Among the entries that follow, find every line with the word "hydroxyl" and copy it.

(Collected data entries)
::::::

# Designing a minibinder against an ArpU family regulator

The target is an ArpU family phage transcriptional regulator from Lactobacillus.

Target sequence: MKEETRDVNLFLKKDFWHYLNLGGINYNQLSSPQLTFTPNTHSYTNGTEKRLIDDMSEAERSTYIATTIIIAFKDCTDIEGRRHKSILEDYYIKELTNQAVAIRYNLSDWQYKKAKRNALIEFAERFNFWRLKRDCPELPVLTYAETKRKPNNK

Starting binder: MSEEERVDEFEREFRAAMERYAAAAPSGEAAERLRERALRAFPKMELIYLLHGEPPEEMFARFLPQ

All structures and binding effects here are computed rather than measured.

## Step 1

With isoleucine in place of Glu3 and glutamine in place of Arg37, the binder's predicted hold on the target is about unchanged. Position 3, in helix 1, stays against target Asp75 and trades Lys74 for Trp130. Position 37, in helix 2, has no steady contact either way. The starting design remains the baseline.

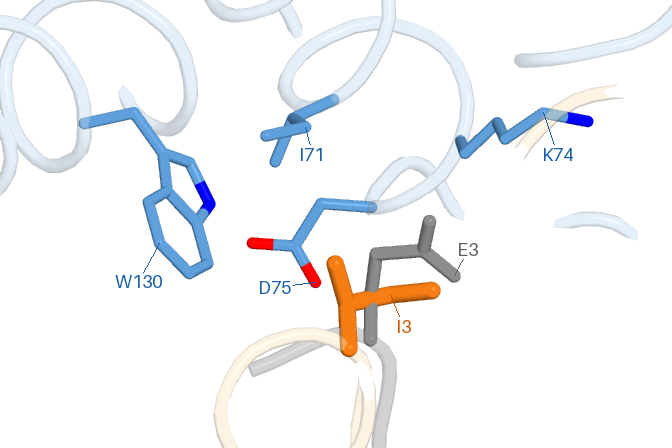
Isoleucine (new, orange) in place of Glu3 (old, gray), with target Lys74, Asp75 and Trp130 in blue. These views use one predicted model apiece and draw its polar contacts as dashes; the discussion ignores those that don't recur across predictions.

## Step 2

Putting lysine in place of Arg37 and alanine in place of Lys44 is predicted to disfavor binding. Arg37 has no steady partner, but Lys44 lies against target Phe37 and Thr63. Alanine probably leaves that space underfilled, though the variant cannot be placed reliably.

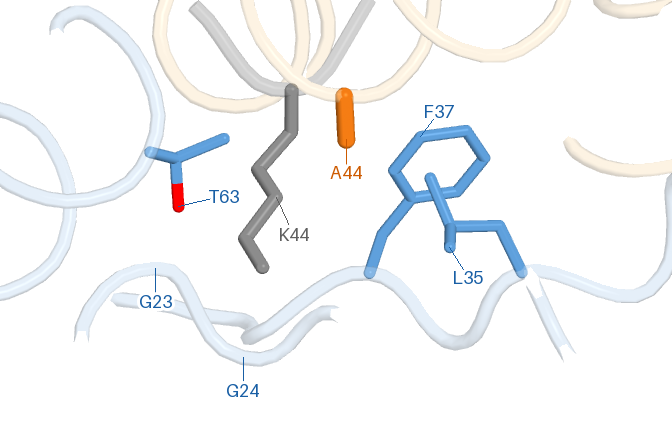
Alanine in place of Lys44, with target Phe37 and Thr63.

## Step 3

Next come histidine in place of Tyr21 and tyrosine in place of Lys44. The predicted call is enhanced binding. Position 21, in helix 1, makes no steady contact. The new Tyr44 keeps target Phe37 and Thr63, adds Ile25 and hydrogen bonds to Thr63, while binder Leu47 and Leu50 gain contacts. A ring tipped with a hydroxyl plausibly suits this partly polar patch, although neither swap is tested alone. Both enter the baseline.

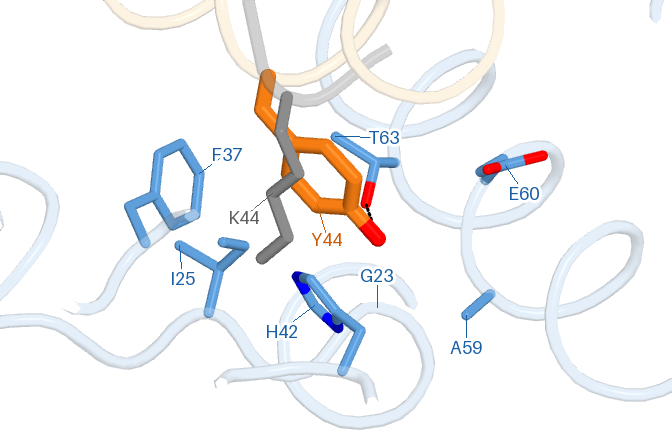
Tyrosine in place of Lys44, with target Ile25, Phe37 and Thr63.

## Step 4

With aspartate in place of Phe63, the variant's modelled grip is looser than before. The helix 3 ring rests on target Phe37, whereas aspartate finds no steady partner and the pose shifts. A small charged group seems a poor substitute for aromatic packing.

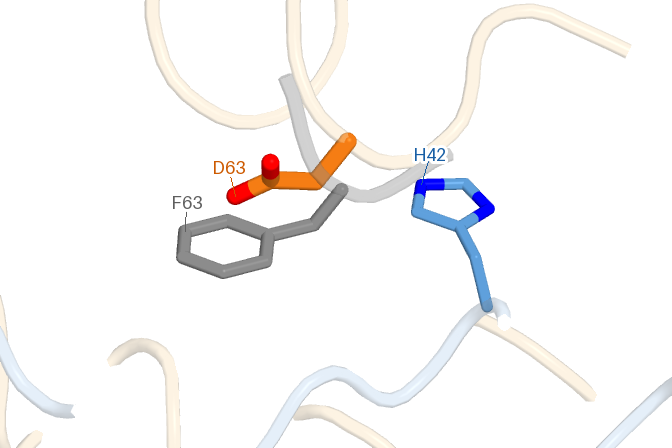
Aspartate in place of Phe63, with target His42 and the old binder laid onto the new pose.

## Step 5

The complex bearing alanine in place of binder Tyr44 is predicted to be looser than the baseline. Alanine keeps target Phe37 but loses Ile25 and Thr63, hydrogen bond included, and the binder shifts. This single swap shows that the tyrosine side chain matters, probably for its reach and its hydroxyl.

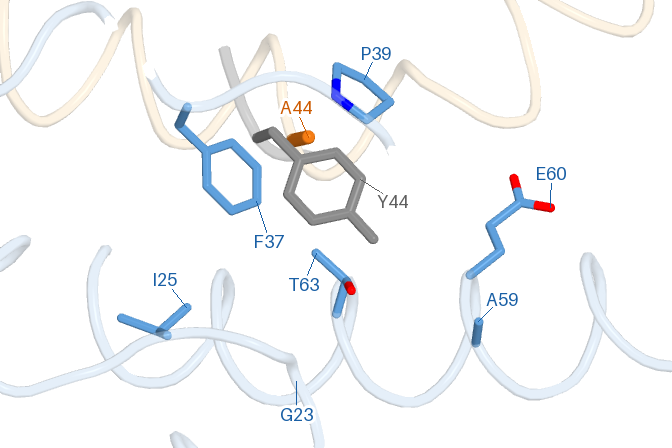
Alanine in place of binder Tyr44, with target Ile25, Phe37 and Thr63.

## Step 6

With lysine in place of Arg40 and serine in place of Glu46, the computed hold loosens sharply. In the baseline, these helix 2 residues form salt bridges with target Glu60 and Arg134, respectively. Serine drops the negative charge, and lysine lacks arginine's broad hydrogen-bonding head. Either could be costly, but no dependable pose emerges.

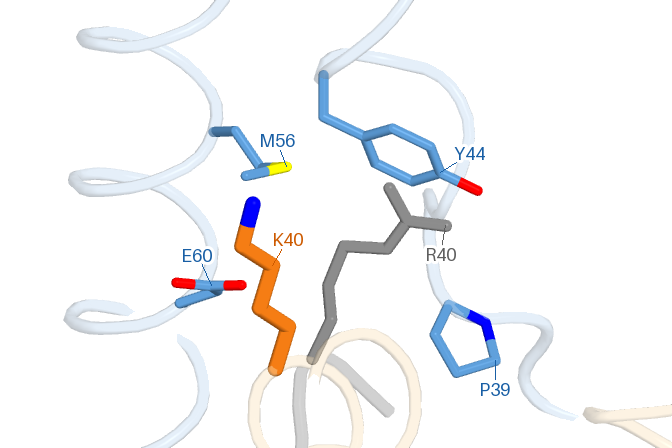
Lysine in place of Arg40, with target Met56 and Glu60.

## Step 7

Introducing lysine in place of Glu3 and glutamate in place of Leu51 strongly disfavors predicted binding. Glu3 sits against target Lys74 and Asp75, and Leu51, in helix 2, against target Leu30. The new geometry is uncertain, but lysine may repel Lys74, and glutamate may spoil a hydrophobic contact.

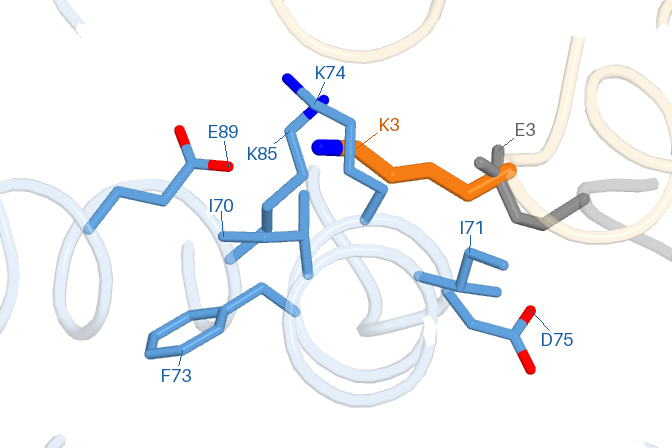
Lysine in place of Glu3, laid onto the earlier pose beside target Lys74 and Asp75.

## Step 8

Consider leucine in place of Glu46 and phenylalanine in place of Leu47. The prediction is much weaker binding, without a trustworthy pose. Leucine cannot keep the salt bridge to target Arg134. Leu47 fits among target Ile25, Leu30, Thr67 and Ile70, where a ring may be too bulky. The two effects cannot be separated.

::::::

Problem solution:
Next come histidine in place of Tyr21 and tyrosine in place of Lys44. The predicted call is enhanced binding. Position 21, in helix 1, makes no steady contact. The new Tyr44 keeps target Phe37 and Thr63, adds Ile25 and hydrogen bonds to Thr63, while binder Leu47 and Leu50 gain contacts. A ring tipped with a hydroxyl plausibly suits this partly polar patch, although neither swap is tested alone. Both enter the baseline.
The complex bearing alanine in place of binder Tyr44 is predicted to be looser than the baseline. Alanine keeps target Phe37 but loses Ile25 and Thr63, hydrogen bond included, and the binder shifts. This single swap shows that the tyrosine side chain matters, probably for its reach and its hydroxyl.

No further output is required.